Records from a dataset:
==========

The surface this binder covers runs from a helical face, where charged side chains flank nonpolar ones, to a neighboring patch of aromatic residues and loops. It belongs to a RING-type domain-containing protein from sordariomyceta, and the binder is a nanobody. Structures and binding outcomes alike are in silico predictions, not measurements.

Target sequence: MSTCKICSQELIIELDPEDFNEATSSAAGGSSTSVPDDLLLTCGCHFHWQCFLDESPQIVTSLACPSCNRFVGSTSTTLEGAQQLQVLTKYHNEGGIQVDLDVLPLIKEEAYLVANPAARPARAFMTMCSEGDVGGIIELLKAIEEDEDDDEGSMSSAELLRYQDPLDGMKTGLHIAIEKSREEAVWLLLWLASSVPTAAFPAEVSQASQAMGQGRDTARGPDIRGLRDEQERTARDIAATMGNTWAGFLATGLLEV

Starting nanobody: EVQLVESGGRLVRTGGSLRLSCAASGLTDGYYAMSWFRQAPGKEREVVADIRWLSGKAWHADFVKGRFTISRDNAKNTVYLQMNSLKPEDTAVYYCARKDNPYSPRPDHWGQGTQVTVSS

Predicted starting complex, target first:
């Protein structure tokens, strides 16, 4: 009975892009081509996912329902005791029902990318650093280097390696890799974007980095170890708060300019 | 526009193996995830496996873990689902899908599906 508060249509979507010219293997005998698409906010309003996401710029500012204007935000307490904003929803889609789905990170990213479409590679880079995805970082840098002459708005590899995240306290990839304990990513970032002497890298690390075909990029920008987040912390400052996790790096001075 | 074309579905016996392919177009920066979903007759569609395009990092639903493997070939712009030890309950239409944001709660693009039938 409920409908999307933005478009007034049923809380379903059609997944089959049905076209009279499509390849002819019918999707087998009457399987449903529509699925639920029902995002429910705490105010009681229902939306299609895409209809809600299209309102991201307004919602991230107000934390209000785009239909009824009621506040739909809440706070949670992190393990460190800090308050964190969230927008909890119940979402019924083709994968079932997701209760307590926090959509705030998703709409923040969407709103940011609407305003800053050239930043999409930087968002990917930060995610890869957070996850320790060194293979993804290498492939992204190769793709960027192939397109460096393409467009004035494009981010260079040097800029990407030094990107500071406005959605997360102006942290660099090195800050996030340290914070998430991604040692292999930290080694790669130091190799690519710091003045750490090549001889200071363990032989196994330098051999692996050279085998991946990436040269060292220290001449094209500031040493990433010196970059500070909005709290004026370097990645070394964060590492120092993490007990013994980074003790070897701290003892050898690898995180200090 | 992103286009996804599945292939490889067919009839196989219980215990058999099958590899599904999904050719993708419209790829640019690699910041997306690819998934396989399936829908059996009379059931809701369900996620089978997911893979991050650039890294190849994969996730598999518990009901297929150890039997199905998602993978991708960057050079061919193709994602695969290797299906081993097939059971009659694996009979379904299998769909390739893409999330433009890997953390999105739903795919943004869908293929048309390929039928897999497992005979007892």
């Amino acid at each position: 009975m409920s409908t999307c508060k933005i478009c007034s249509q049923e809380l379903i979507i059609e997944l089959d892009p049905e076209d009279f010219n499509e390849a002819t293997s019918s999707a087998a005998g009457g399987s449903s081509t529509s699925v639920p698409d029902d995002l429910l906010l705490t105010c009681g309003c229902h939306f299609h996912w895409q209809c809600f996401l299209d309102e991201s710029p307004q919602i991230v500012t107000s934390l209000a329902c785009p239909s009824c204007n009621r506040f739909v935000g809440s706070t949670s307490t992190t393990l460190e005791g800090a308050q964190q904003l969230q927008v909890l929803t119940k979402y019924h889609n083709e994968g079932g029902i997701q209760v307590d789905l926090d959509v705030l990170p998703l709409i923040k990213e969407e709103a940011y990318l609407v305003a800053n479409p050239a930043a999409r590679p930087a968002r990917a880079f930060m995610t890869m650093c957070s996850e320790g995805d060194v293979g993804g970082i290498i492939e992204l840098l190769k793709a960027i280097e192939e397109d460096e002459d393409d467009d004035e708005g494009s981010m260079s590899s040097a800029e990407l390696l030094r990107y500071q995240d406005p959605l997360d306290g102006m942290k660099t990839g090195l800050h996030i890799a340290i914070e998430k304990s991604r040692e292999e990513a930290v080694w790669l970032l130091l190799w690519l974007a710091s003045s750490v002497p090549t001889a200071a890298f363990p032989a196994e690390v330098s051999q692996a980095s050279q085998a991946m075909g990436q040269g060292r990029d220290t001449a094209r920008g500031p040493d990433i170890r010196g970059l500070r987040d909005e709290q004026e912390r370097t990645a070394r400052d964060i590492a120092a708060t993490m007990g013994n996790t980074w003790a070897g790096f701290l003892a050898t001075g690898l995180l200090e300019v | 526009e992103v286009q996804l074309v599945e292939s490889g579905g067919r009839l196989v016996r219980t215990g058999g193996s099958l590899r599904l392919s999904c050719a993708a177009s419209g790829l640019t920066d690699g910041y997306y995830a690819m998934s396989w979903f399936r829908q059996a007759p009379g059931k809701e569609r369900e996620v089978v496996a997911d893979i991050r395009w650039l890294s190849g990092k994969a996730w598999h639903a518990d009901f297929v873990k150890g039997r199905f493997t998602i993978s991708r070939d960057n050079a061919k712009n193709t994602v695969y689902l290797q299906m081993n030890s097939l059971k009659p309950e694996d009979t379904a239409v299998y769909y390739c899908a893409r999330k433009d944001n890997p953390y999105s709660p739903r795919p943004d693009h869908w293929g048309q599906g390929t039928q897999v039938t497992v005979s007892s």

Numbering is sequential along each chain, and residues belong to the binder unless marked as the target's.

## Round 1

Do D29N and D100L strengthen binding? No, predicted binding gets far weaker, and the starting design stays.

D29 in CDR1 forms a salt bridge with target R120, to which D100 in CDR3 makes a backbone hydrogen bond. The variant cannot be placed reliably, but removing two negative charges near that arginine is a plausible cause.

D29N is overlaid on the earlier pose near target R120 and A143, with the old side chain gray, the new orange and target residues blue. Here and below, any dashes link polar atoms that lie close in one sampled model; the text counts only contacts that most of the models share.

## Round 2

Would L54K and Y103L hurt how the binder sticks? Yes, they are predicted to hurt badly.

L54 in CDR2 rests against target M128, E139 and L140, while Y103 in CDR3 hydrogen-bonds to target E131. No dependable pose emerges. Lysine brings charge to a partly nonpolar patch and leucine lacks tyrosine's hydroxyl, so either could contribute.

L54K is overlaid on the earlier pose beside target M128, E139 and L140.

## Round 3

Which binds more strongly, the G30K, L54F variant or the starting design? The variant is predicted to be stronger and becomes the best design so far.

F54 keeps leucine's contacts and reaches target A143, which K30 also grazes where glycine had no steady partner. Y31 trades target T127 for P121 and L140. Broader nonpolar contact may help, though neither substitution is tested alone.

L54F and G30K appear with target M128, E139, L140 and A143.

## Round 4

==========

Required action:
Go through the records from the first line and copy each one exactly, ending after the line that contains "Predicted starting complex, target". Give nothing else.

Answer section:
The surface this binder covers runs from a helical face, where charged side chains flank nonpolar ones, to a neighboring patch of aromatic residues and loops. It belongs to a RING-type domain-containing protein from sordariomyceta, and the binder is a nanobody. Structures and binding outcomes alike are in silico predictions, not measurements.

Target sequence: MSTCKICSQELIIELDPEDFNEATSSAAGGSSTSVPDDLLLTCGCHFHWQCFLDESPQIVTSLACPSCNRFVGSTSTTLEGAQQLQVLTKYHNEGGIQVDLDVLPLIKEEAYLVANPAARPARAFMTMCSEGDVGGIIELLKAIEEDEDDDEGSMSSAELLRYQDPLDGMKTGLHIAIEKSREEAVWLLLWLASSVPTAAFPAEVSQASQAMGQGRDTARGPDIRGLRDEQERTARDIAATMGNTWAGFLATGLLEV

Starting nanobody: EVQLVESGGRLVRTGGSLRLSCAASGLTDGYYAMSWFRQAPGKEREVVADIRWLSGKAWHADFVKGRFTISRDNAKNTVYLQMNSLKPEDTAVYYCARKDNPYSPRPDHWGQGTQVTVSS

Predicted starting complex, target first:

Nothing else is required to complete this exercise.